Удивление, восторг и беспредельная радость овладели его душой. Его рыжая, которую он выгнал, не пропала, а стала великаном. Это приятно для его дирижерского сердца. Одним светилом больше, и искусство в его лице захлебывается от радости!

– Это она! Она!

Палочка замерла в одном положении, и, когда он, желая поправить дело, махнул ею, она выпала из его рук и застучала по полу… Первая скрипка с удивлением поглядела на него и нагнулась за палочкой. Виолончель подумала, что с дирижером дурно, замолкла и опять начала, но невпопад… Звуки завертелись, закружились в воздухе и, ища выхода из беспорядка, затянули возмутительную резь…

Она, рыжая Маргарита, вскочила и гневным взором измерила «этих пьяниц», которые… Она побледнела, и глаза ее забегали по дирижеру…

А публика, которой нет ни до чего дела, которая заплатила свои деньги, затрещала и засвистала…

К довершению скандала Маргарита взвизгнула на весь театр и, подняв вверх руки, подалась всем телом к рампе… Она узнала его и теперь ничего не видела, кроме молний и туч, опять появившихся на его лице.

– А, проклятая гадина! – крикнул он и ударил кулаком по партитуре.

Что сказал бы Гуно, если бы видел, как издеваются над его творением! О, Гуно убил бы его и был бы прав!

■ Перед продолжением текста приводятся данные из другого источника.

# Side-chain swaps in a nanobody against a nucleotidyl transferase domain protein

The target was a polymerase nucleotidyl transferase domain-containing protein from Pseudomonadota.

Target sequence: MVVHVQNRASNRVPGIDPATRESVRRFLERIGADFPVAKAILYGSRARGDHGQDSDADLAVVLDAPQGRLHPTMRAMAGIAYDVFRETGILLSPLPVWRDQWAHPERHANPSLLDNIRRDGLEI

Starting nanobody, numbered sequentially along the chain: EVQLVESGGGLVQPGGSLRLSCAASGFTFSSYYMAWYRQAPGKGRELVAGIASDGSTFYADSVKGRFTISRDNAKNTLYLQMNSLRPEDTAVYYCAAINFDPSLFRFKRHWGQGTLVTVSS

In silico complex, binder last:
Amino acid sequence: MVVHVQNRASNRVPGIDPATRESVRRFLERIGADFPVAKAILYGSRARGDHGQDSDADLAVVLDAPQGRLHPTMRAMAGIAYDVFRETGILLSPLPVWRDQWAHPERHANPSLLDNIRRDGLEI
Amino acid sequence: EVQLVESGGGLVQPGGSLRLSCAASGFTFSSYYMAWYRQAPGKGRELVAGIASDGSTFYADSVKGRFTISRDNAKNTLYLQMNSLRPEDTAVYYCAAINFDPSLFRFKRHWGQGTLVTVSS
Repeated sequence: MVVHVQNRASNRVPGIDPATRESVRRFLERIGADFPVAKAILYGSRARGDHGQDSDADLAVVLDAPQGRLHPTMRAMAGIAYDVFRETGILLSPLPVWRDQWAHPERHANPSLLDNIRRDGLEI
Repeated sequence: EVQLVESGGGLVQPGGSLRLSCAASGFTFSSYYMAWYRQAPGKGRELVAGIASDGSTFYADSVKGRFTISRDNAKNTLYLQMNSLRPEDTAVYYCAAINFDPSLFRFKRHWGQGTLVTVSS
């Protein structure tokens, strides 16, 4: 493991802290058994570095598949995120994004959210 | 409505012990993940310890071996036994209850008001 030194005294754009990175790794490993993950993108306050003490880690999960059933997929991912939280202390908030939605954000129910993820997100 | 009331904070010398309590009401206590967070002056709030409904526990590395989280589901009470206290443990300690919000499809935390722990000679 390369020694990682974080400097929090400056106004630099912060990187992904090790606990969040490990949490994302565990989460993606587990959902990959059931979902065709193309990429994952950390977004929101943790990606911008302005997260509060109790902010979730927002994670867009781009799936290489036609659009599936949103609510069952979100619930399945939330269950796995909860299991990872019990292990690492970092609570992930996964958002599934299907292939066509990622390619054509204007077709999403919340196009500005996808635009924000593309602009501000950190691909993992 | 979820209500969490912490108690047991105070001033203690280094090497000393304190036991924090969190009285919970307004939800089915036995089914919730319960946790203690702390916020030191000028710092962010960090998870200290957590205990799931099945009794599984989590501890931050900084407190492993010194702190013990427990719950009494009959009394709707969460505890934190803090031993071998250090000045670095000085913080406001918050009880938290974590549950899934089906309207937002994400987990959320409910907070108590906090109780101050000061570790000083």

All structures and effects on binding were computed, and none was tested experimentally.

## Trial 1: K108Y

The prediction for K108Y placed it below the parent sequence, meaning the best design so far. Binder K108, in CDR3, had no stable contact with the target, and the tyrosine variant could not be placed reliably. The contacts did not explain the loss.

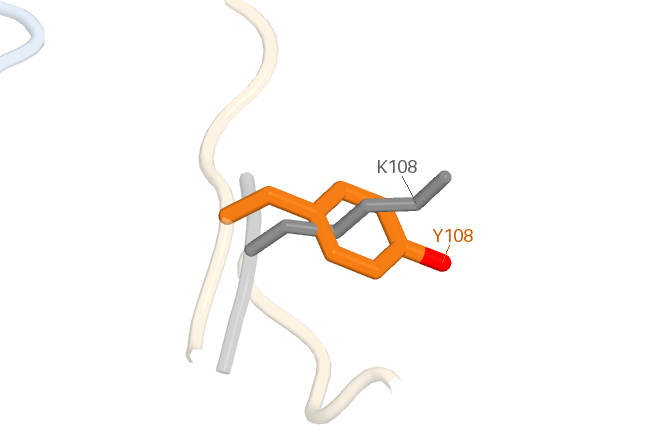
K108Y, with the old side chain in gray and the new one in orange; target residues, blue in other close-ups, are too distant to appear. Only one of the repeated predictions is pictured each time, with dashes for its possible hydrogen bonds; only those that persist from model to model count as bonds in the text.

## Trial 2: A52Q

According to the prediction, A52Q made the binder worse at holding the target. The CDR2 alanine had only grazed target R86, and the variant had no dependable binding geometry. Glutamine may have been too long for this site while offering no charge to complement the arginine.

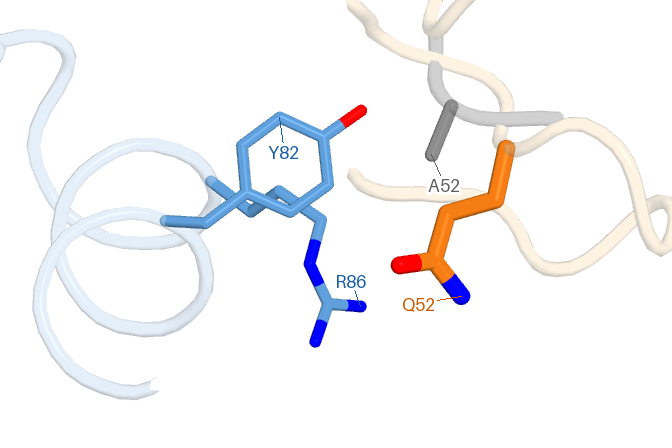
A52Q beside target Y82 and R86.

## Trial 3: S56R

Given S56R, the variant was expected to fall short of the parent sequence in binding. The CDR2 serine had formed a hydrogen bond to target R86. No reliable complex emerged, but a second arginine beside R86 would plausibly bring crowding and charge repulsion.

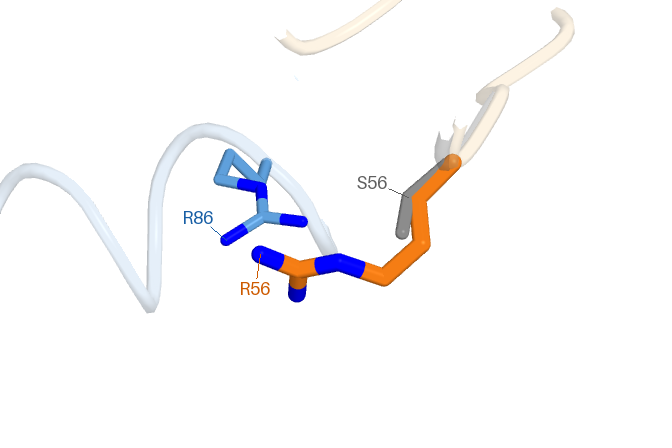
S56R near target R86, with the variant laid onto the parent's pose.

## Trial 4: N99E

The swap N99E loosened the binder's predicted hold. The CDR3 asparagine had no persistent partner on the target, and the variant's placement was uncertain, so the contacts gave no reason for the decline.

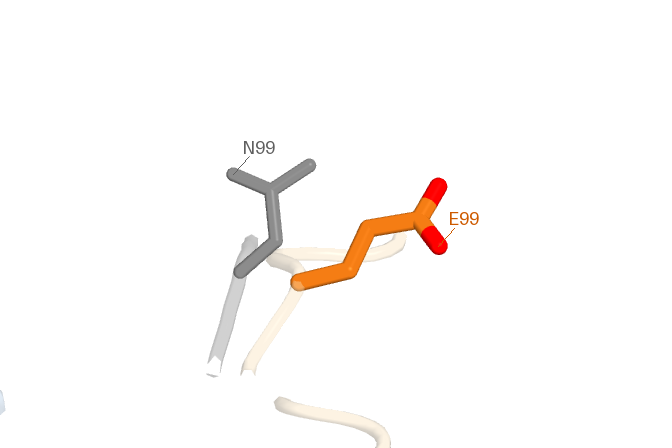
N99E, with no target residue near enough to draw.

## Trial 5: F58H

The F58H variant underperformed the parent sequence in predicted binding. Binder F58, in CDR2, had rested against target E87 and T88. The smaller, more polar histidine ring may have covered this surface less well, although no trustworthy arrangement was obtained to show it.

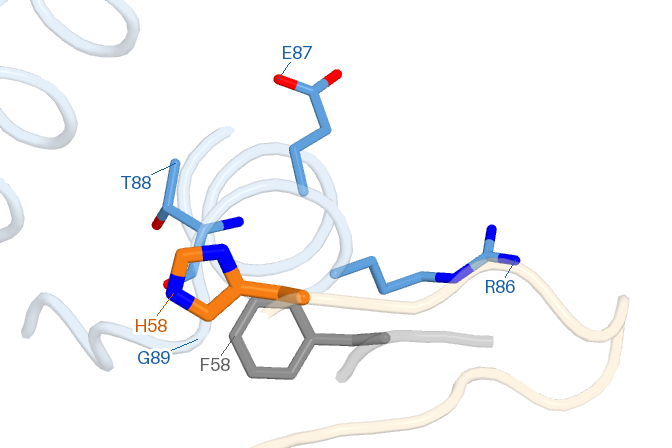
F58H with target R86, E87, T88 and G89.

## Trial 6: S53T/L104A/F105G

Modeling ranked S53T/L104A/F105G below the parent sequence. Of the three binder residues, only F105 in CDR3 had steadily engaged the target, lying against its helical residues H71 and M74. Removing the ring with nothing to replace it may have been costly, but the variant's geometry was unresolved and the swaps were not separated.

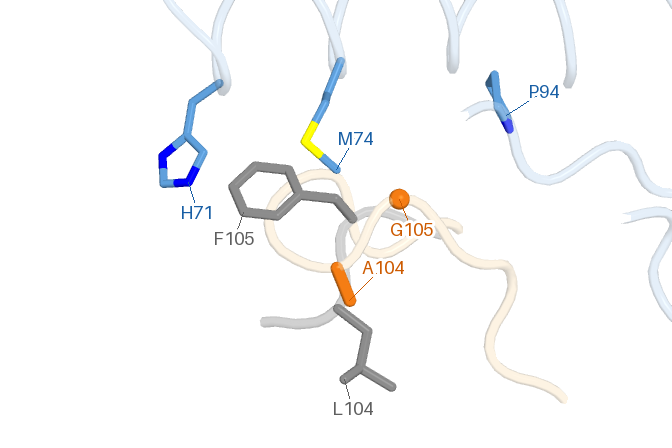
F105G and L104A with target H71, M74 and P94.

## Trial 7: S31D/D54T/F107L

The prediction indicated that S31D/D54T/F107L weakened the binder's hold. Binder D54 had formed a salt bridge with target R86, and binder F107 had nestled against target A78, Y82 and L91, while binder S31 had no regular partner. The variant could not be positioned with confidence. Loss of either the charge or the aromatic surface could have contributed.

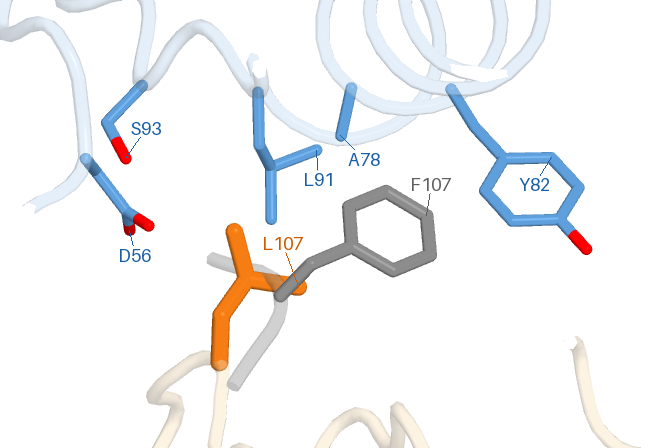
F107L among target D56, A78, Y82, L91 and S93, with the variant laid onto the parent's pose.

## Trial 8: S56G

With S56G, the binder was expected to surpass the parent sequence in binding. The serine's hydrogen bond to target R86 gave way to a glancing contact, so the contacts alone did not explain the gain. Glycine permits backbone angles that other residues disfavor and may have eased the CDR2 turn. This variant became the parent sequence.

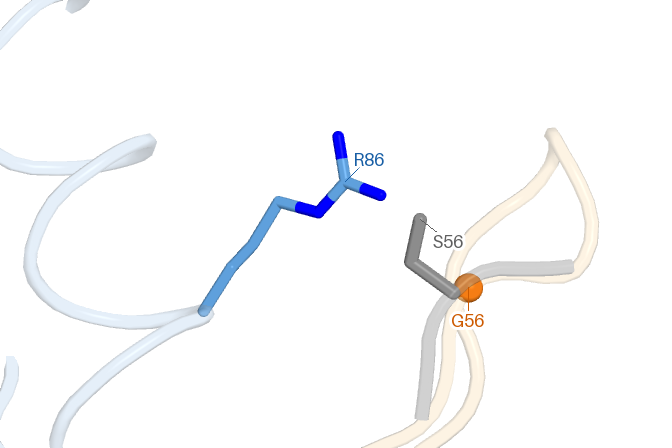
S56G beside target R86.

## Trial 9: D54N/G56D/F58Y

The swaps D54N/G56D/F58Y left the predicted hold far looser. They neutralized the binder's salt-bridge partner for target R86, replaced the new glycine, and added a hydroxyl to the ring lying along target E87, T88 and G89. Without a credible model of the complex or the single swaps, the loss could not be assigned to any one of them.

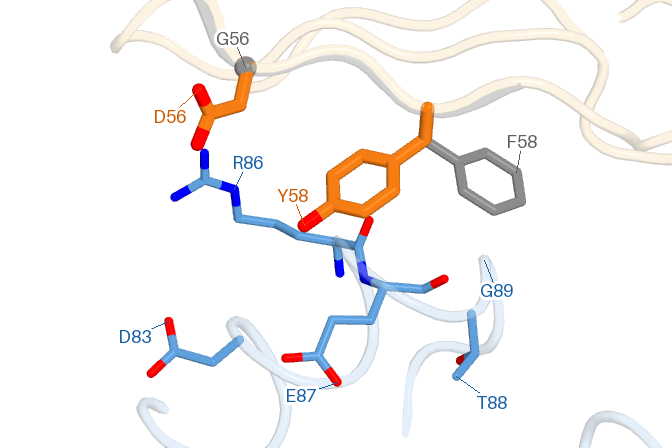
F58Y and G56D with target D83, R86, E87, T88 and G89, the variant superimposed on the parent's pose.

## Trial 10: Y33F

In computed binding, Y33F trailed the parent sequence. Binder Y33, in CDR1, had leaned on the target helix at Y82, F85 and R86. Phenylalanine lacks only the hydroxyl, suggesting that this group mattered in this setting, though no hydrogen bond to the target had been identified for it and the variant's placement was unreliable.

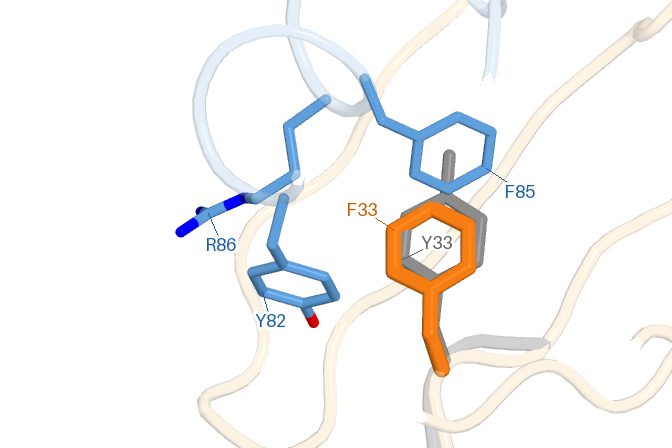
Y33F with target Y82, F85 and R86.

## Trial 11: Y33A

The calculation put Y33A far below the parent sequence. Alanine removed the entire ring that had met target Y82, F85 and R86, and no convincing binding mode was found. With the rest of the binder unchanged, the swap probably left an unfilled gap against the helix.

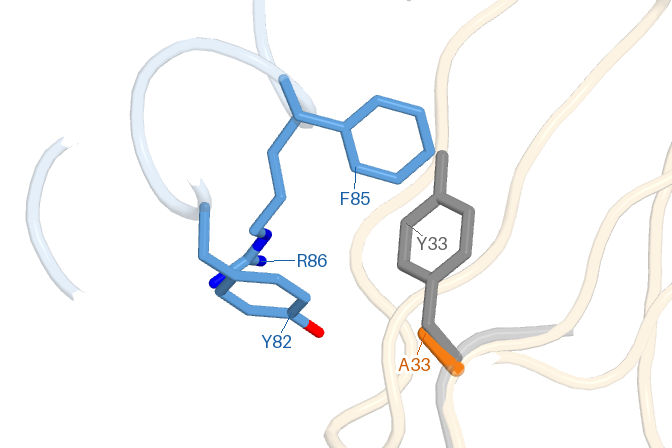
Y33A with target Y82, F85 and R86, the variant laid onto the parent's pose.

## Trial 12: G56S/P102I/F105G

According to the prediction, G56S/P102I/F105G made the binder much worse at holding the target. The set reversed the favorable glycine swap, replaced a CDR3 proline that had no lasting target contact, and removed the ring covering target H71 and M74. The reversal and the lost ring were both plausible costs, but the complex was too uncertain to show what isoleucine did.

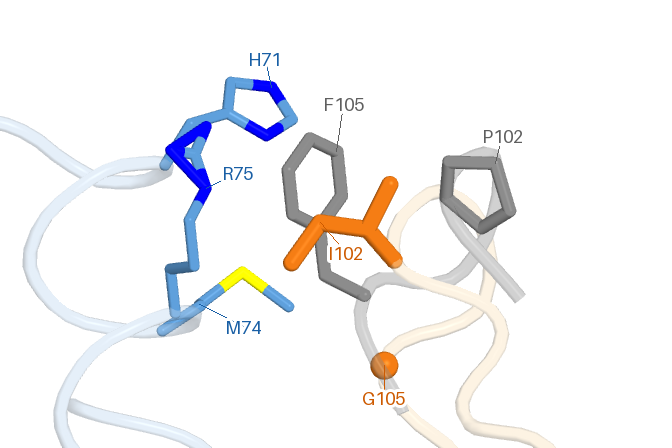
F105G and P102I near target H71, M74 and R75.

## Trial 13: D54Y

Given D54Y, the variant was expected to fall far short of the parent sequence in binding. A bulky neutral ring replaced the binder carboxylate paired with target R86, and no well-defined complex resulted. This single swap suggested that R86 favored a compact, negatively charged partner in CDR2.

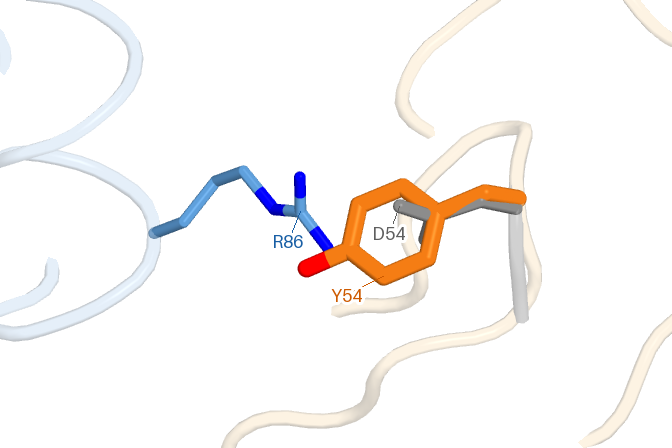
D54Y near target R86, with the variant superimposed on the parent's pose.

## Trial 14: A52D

Он ошибся первый раз в жизни, и той ошибки, того скандала не простил он себе.

Он выбежал из театра с окровавленной нижней губой и, прибежав к себе в отель, заперся. Запершись, просидел он три дня и три ночи, занимаясь самосозерцанием и самобичеванием.

Музыканты рассказывают, что он поседел в эти трое суток и выдернул из своей головы половину волос…

– Я оскорбил ее! – плачет он теперь, когда бывает пьян. – Я испортил ее партию! Я – не дирижер!

Отчего же он не говорил ничего подобного после того, как выгнал ее?

Барон



Барон – маленький, худенький старикашка лет шестидесяти. Его шея дает с позвоночником тупой угол, который скоро станет прямым. У него большая угловатая голова, кислые глаза, нос шишкой и лиловатый подбородок. По всему лицу его разлита слабая синюха, вероятно, потому, что спирт стоит в том шкафу, который редко запирается бутафором. Впрочем, кроме казенного спирта, барон употребляет иногда и шампанское, которое можно найти очень часто в уборных, на донышках бутылок и стаканов. Его щеки и мешочки под глазами висят и дрожат, как тряпочки, повешенные для просушки. На лысине зеленоватый налет от зеленой подкладки ушастой меховой шапки, которую барон, когда не носит на голове, вешает на испортившийся газовый рожок за третьей кулисой. Голос его дребезжит, как треснувшая кастрюля. А костюм? Если вы смеетесь над этим костюмом, то вы, значит, не признаете авторитетов, что не делает вам чести. Коричневый сюртук без пуговиц, с лоснящимися локтями и подкладкой, обратившейся в бахрому, – замечательный сюртук. Он болтается на узких плечах барона, как на поломанной вешалке, но… что ж из этого следует? Зато он облекал когда‑то гениальное тело величайшего из комиков. Бархатная жилетка с голубыми цветами имеет двадцать прорех и бесчисленное множество пятен, но нельзя же бросить ее, если она найдена в том нумере, в котором жил могучий Сальвини! Кто может поручиться, что этой жилетки не носил сам трагик? А найдена она была на другой день после отъезда великана‑артиста; следовательно, можно поклясться, что она не фальшивая. Галстух, греющий шею барона, не менее замечательный галстух. Им можно похвастать, хотя и следовало бы его в чисто гигиенических и эстетических видах заменить другим, более прочным и менее засаленным. Он выкроен из останков того великого плаща, которым покрывал когда‑то свои плечи Эрнесто Росси, беседуя в «Макбете» с ведьмами.